Mulch Fire in Whole Foods’ Front Lot — 3139 Sheridan Drive Asks for an Engine Closer to the Road[5][6]
At 12:47 Amherst Fire dispatch toned a mulch fire in the parking lot of Whole Foods at 3139 Sheridan Drive in Amherst, with the dispatcher specifically noting it was “closer to the road” rather than the building itself.[5][6] Mulch beds along sidewalk edges are a perennial late-spring fire source — a discarded cigarette or a stray spark, plus dry shredded hardwood, equals a smoldering bed that takes a quick knock-down from one engine. No follow-up traffic suggested anything but a routine extinguish.
FIRE ALARM — ACCIDENTAL
Inspire of Western New York Fire Alarm Sends Main-Transit to 5500 Sheridan — Cooking on the Smoke Detector[7][8][9]
Twenty-three minutes after the Whole Foods mulch call, Amherst Fire dispatched Main-Transit Volunteer to a fire alarm activation at the Inspire of Western New York medical facility, 5500 Sheridan Drive, Williamsville — smoke detectors only.[7][8] By 13:24 the call was closed out as “set off by cooking, you can mark it accidental,” with Main-Transit back in service.[9] A textbook commercial-kitchen alarm: detector did its job, dispatch did theirs, no fire.
IN PROGRESS
Amherst PD Roll Cars North and South on 135 Somerset — “A Gentleman with a Knife”[10][11][12]
At 14:54 the Amherst dispatcher pushed traffic out for 135 Somerset, asking any cars in the area south or north to head over for “a gentleman with a knife.”[10] Units acknowledged in stride — one officer keying up, “Let me just get into a car” — and dispatch quickly added that they were still trying to pin down whether the subject was on the east or west side of the address, with somebody else working a separate phone line for more on the knife.[11][12] The call was active at the cutoff of this window; resolution will appear in tomorrow’s edition if it generates follow-up traffic.
MENTAL HEALTH CALL
“Mr. Dow Says He’s Feeling Suicidal Anxiety” — Castle Court, 09:26[13]

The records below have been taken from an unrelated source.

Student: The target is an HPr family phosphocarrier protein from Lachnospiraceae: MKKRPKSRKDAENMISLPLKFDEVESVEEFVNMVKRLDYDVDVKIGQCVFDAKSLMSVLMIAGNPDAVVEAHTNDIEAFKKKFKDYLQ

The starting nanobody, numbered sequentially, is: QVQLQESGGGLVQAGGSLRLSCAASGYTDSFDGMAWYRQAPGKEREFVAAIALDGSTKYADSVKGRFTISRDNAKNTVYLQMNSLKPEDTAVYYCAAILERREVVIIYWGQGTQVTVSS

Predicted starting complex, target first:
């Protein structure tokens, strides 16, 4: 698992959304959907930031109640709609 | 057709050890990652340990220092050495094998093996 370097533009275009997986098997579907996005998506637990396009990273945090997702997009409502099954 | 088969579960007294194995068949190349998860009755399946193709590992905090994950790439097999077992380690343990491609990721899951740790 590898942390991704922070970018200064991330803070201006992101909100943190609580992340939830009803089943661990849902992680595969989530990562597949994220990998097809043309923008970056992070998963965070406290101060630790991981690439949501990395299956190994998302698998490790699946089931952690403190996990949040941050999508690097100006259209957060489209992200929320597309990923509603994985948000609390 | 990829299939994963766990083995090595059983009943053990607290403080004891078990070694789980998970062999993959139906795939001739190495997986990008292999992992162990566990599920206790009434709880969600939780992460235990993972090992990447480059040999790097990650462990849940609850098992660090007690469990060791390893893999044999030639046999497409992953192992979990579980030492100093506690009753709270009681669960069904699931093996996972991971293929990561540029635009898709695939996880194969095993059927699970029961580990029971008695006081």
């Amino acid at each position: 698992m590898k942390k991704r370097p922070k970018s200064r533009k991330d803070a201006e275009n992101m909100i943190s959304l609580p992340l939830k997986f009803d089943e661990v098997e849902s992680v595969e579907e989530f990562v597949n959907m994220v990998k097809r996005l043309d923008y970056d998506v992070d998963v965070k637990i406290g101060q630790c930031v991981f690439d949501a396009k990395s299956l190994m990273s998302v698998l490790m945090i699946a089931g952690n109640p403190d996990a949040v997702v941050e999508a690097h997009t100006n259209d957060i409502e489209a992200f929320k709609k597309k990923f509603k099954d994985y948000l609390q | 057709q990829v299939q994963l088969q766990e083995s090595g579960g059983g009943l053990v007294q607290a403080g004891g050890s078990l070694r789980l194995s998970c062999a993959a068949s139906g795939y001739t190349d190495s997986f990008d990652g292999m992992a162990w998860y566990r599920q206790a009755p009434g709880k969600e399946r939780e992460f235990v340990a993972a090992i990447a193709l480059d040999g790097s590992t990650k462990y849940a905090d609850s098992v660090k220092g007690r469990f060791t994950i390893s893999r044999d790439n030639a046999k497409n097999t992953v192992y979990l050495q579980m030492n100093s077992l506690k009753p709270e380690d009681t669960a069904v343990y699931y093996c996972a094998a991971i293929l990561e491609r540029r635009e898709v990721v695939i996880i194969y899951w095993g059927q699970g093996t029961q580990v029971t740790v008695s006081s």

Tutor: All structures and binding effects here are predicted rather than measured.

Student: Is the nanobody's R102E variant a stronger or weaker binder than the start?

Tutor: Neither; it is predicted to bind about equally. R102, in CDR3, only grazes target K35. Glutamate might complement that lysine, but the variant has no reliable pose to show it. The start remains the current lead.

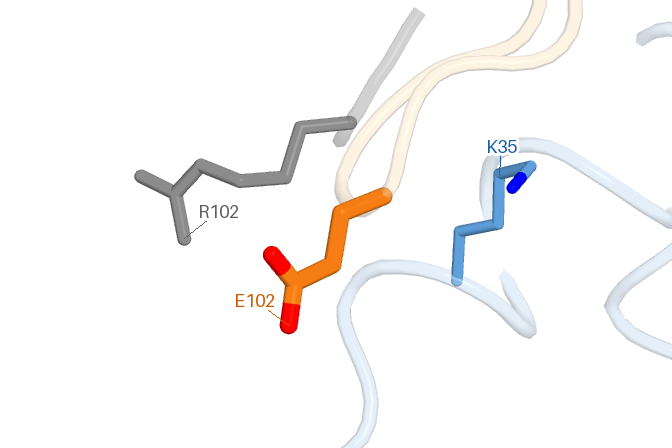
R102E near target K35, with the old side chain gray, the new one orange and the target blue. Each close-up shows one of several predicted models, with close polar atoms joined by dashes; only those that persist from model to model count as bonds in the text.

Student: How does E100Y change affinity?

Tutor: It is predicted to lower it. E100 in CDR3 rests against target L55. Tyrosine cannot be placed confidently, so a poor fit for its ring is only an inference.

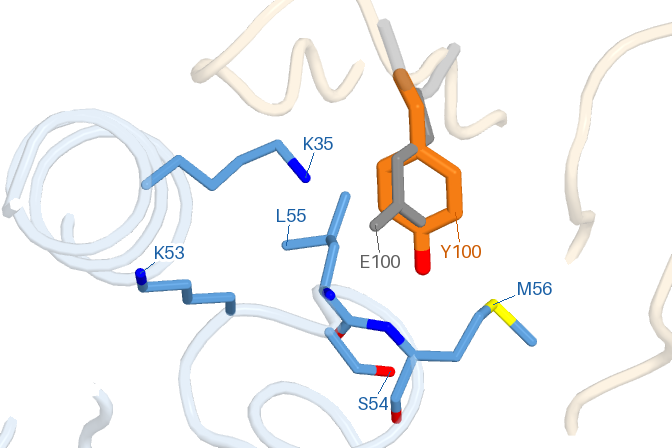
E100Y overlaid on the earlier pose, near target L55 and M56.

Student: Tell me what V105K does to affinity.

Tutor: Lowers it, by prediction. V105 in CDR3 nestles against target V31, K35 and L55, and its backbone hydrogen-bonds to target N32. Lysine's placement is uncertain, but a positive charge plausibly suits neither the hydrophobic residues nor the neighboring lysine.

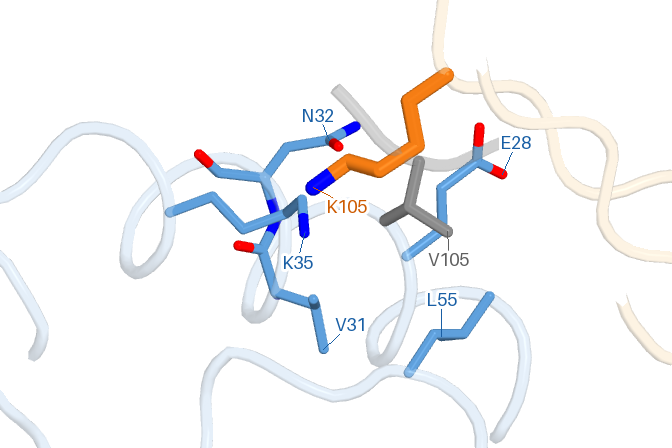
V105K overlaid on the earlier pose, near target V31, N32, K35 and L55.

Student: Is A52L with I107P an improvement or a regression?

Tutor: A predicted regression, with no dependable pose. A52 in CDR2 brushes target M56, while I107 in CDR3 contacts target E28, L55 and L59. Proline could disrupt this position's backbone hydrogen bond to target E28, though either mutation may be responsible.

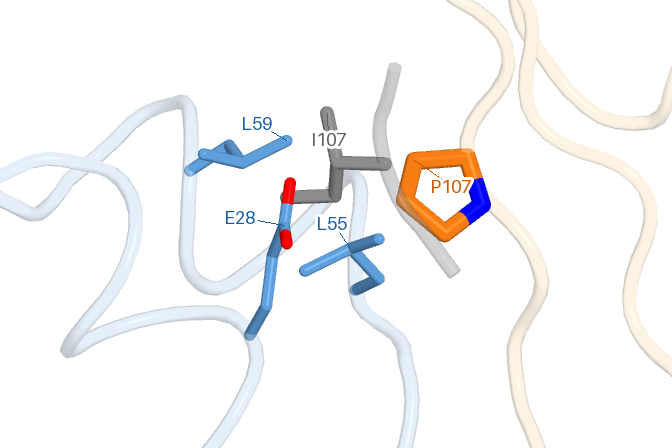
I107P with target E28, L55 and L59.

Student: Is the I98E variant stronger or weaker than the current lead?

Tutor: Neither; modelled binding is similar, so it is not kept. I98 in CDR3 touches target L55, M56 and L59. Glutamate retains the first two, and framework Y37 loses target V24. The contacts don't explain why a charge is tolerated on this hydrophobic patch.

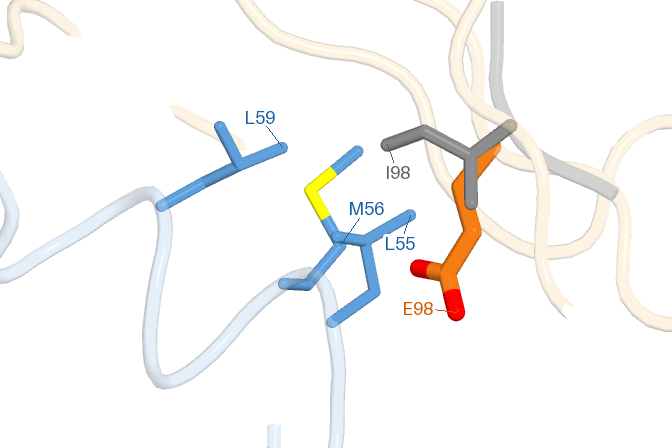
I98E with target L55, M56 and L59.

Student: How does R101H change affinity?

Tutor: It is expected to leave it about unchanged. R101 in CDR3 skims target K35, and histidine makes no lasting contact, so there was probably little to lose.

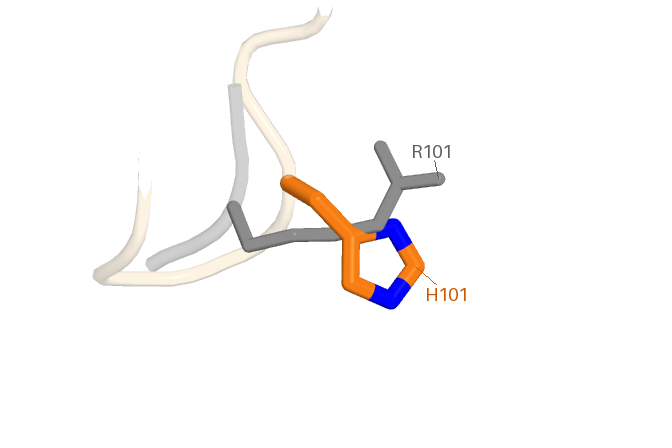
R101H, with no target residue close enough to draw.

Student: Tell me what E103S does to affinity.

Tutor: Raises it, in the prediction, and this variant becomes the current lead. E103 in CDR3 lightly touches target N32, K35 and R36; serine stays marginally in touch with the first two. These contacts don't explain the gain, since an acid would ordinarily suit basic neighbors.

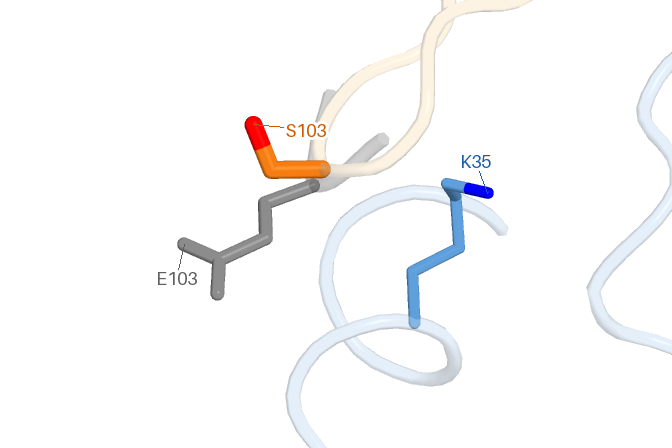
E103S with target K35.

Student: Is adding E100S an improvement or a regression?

An Amherst PD officer reported at 09:26 that a man on Castle Court — identified as Mr. Dow — had told him he was feeling “suicidal anxiety,” with units staging to make the door.[13] Twin City Ambulance was used for transport, per a follow-up direction on the channel a few minutes later. The brief surfaces this not for drama but because the village watchlist tier calls for mental-hygiene calls to be logged when they come up in the home zone.
DAMAGED VEHICLE
Two Cars Tangle at Main Street and Forest View at 08:28 — Airbags Out, Driver Walks Off, Driver Walks Back[14][15][16]
The morning ledger opened with a damaged-vehicle call at Main Street and Forest View — black car disabled in the roadway, airbags deployed, plate Lincoln-Robert 8977 hooked for tow.[14][15] The other driver had momentarily walked off — “heard his head got a ride home but is coming back” per the patrol unit on scene — then returned and parked his blue-green pickup in the Wendy’s lot next door. The patrol officer documented a minor cut on the left arm and declined further EMS.[16]
HARASSMENT
Harassment Complaint at 3040 Sheridan Drive — Other Party Calls an Uber Out[17][18]

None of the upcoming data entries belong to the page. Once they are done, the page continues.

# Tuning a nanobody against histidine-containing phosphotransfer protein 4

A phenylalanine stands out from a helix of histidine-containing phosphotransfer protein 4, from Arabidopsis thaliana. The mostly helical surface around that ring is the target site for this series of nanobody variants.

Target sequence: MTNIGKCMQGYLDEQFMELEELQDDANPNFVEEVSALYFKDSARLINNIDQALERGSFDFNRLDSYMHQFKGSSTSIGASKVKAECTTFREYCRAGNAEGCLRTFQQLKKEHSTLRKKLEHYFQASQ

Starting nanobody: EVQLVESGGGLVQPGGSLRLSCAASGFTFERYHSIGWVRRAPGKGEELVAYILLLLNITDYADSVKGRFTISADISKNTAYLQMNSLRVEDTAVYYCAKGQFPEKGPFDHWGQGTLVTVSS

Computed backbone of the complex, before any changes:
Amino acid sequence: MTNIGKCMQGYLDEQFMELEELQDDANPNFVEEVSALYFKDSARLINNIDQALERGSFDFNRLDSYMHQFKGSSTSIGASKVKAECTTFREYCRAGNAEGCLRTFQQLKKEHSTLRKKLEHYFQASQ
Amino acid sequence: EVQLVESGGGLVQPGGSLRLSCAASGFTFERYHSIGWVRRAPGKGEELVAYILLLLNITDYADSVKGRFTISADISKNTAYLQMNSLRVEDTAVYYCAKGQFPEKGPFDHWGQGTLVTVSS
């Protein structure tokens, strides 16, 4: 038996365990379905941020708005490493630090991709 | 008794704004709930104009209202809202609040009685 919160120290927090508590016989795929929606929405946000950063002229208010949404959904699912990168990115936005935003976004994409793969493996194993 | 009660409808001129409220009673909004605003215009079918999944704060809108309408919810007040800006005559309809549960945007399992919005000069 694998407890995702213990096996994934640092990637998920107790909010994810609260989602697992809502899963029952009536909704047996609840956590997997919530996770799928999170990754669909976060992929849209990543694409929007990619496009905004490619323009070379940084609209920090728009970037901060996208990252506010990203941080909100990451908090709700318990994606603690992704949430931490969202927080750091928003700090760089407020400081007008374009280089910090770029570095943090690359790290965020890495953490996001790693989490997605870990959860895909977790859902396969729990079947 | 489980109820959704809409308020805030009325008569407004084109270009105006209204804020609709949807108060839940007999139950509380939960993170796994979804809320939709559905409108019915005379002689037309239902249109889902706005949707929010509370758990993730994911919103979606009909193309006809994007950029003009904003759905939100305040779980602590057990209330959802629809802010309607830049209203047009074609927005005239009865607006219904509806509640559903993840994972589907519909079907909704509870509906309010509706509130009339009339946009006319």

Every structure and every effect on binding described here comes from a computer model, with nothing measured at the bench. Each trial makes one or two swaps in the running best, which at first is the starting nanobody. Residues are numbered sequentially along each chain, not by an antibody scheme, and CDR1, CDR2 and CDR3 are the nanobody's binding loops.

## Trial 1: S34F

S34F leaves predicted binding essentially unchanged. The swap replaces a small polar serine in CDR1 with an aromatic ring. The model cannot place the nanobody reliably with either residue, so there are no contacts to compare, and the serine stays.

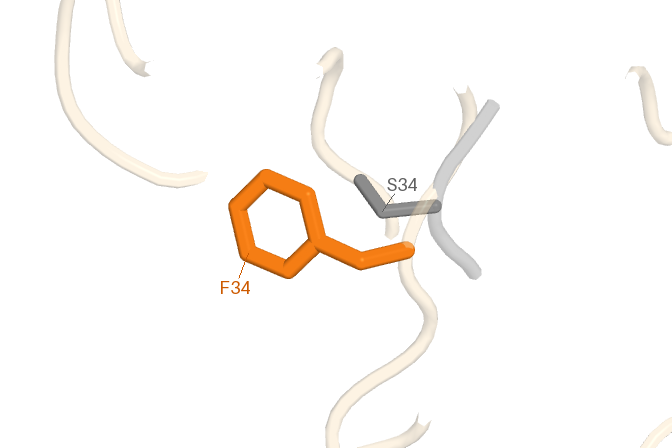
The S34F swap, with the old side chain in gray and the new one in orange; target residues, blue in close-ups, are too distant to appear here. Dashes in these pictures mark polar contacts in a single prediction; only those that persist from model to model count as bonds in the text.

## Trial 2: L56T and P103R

At 13:33 an Amherst PD officer on scene of a harassment complaint reported the other party had stated “he has an Uber coming to get him right out of here.”[17] Seven minutes later dispatch flagged the same address — 3040 Sheridan Drive — as the harassment locale, with the officer noting he couldn’t open the underlying call ticket on his terminal but had a working understanding from the scene.[18] Resolution: voluntary separation, no arrest.